## PROMPT:
When the line containing "R34→K near target E53, Y94 and D111." appears in the entries below, begin printing there and stop after the line containing "# Designing a nanobody"; print each of those lines exactly and no other line.

*** Opening of GIVEN RECORDS ***

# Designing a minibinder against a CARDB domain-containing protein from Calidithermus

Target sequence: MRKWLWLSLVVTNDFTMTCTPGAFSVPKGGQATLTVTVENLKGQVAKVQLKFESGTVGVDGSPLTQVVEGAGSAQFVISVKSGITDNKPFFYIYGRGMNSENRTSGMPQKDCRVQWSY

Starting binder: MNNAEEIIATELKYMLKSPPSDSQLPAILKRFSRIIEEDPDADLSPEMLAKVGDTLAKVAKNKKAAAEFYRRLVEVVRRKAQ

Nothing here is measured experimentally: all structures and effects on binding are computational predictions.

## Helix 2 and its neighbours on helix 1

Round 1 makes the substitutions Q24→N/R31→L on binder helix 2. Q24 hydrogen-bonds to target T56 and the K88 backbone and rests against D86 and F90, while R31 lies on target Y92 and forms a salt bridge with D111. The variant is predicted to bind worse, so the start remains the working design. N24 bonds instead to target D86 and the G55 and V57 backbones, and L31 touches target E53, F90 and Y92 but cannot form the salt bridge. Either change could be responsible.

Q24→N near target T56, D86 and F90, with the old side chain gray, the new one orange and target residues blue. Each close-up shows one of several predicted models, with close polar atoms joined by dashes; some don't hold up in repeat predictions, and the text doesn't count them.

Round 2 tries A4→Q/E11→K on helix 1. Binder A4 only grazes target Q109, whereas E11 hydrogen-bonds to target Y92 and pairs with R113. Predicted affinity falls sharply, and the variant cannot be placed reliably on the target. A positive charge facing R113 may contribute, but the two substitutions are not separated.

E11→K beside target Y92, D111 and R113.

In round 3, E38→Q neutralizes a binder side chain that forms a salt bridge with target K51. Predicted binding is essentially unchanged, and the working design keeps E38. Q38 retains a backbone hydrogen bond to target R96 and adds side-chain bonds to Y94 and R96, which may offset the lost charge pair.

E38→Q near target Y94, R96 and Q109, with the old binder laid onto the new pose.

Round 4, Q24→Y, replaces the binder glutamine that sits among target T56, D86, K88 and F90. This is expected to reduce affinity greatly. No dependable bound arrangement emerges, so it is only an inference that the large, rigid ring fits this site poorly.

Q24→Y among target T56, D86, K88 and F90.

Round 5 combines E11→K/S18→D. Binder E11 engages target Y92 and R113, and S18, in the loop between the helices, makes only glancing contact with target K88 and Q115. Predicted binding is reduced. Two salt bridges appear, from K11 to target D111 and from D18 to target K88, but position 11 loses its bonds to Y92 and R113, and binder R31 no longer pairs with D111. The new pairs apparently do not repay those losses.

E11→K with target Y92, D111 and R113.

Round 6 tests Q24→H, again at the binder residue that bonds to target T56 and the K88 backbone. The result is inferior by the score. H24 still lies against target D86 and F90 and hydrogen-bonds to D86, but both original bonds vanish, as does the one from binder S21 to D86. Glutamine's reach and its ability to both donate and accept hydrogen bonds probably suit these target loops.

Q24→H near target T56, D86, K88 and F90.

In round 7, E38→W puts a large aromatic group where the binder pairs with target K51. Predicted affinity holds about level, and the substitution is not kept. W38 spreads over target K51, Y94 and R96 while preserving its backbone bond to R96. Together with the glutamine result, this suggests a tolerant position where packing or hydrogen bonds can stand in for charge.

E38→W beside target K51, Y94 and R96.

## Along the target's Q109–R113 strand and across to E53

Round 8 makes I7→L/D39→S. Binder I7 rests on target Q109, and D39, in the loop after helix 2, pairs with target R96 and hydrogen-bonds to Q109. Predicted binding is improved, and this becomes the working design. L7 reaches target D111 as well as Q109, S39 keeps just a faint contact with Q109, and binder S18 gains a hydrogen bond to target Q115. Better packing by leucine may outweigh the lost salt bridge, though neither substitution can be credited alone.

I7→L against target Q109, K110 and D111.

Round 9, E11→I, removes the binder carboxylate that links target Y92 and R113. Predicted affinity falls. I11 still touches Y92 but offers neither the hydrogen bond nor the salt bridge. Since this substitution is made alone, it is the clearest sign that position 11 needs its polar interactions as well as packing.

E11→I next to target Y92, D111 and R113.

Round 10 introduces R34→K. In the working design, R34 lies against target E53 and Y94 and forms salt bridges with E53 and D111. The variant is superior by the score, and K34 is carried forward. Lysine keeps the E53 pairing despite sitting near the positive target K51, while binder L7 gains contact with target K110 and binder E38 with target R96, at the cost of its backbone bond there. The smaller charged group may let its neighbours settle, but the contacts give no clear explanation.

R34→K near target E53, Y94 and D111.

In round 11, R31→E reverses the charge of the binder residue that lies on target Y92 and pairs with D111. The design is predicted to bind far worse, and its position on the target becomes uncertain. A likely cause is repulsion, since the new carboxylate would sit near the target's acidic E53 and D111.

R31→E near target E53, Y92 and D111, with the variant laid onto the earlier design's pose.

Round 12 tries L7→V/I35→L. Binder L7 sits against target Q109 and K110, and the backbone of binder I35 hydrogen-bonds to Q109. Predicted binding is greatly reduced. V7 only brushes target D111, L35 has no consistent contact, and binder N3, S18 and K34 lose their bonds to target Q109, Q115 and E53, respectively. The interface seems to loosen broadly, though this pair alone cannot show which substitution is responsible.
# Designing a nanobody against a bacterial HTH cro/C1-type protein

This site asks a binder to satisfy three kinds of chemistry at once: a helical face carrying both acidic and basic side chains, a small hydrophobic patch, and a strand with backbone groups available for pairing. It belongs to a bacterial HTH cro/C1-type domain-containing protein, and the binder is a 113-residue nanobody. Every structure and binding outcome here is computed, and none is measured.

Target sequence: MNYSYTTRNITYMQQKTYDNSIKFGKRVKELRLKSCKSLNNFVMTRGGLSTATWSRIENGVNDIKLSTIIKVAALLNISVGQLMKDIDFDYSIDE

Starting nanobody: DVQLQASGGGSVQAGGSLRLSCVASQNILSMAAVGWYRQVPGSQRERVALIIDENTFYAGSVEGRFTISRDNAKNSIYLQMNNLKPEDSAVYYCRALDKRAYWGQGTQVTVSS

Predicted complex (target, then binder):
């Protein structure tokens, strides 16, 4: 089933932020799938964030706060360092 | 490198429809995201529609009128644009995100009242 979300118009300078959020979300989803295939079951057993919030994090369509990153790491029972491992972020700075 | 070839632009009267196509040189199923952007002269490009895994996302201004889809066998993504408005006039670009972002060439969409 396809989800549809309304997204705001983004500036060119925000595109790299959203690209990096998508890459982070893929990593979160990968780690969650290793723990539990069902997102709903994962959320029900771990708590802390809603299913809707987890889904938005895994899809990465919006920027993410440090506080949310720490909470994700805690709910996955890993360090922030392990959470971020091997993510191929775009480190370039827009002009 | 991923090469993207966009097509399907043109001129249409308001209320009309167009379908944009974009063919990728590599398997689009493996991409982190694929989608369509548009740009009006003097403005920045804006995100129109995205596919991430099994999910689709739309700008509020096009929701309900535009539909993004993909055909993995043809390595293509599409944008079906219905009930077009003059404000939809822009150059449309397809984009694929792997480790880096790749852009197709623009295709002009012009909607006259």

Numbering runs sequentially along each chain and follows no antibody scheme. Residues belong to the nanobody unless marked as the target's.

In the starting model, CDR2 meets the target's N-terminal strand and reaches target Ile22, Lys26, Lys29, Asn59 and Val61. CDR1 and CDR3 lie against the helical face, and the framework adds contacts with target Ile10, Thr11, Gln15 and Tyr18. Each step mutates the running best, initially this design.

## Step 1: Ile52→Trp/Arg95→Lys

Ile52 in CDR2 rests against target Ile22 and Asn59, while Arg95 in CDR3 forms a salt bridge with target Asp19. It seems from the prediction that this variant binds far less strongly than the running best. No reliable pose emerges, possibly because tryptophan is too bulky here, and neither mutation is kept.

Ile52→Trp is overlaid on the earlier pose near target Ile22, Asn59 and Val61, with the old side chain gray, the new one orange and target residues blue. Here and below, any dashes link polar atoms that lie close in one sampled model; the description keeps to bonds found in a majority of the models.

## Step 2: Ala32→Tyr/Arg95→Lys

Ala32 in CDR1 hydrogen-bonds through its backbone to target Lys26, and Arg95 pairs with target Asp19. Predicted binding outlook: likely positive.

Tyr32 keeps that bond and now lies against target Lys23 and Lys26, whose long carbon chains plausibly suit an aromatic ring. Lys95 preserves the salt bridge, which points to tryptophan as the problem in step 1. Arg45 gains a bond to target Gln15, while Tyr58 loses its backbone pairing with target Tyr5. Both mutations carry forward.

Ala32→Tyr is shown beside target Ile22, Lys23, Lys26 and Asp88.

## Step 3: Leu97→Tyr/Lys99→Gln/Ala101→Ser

*** Close of GIVEN RECORDS ***

## RESPONSE TO THIS EXERCISE:
R34→K near target E53, Y94 and D111.

In round 11, R31→E reverses the charge of the binder residue that lies on target Y92 and pairs with D111. The design is predicted to bind far worse, and its position on the target becomes uncertain. A likely cause is repulsion, since the new carboxylate would sit near the target's acidic E53 and D111.

R31→E near target E53, Y92 and D111, with the variant laid onto the earlier design's pose.

Round 12 tries L7→V/I35→L. Binder L7 sits against target Q109 and K110, and the backbone of binder I35 hydrogen-bonds to Q109. Predicted binding is greatly reduced. V7 only brushes target D111, L35 has no consistent contact, and binder N3, S18 and K34 lose their bonds to target Q109, Q115 and E53, respectively. The interface seems to loosen broadly, though this pair alone cannot show which substitution is responsible.
# Designing a nanobody against a bacterial HTH cro/C1-type protein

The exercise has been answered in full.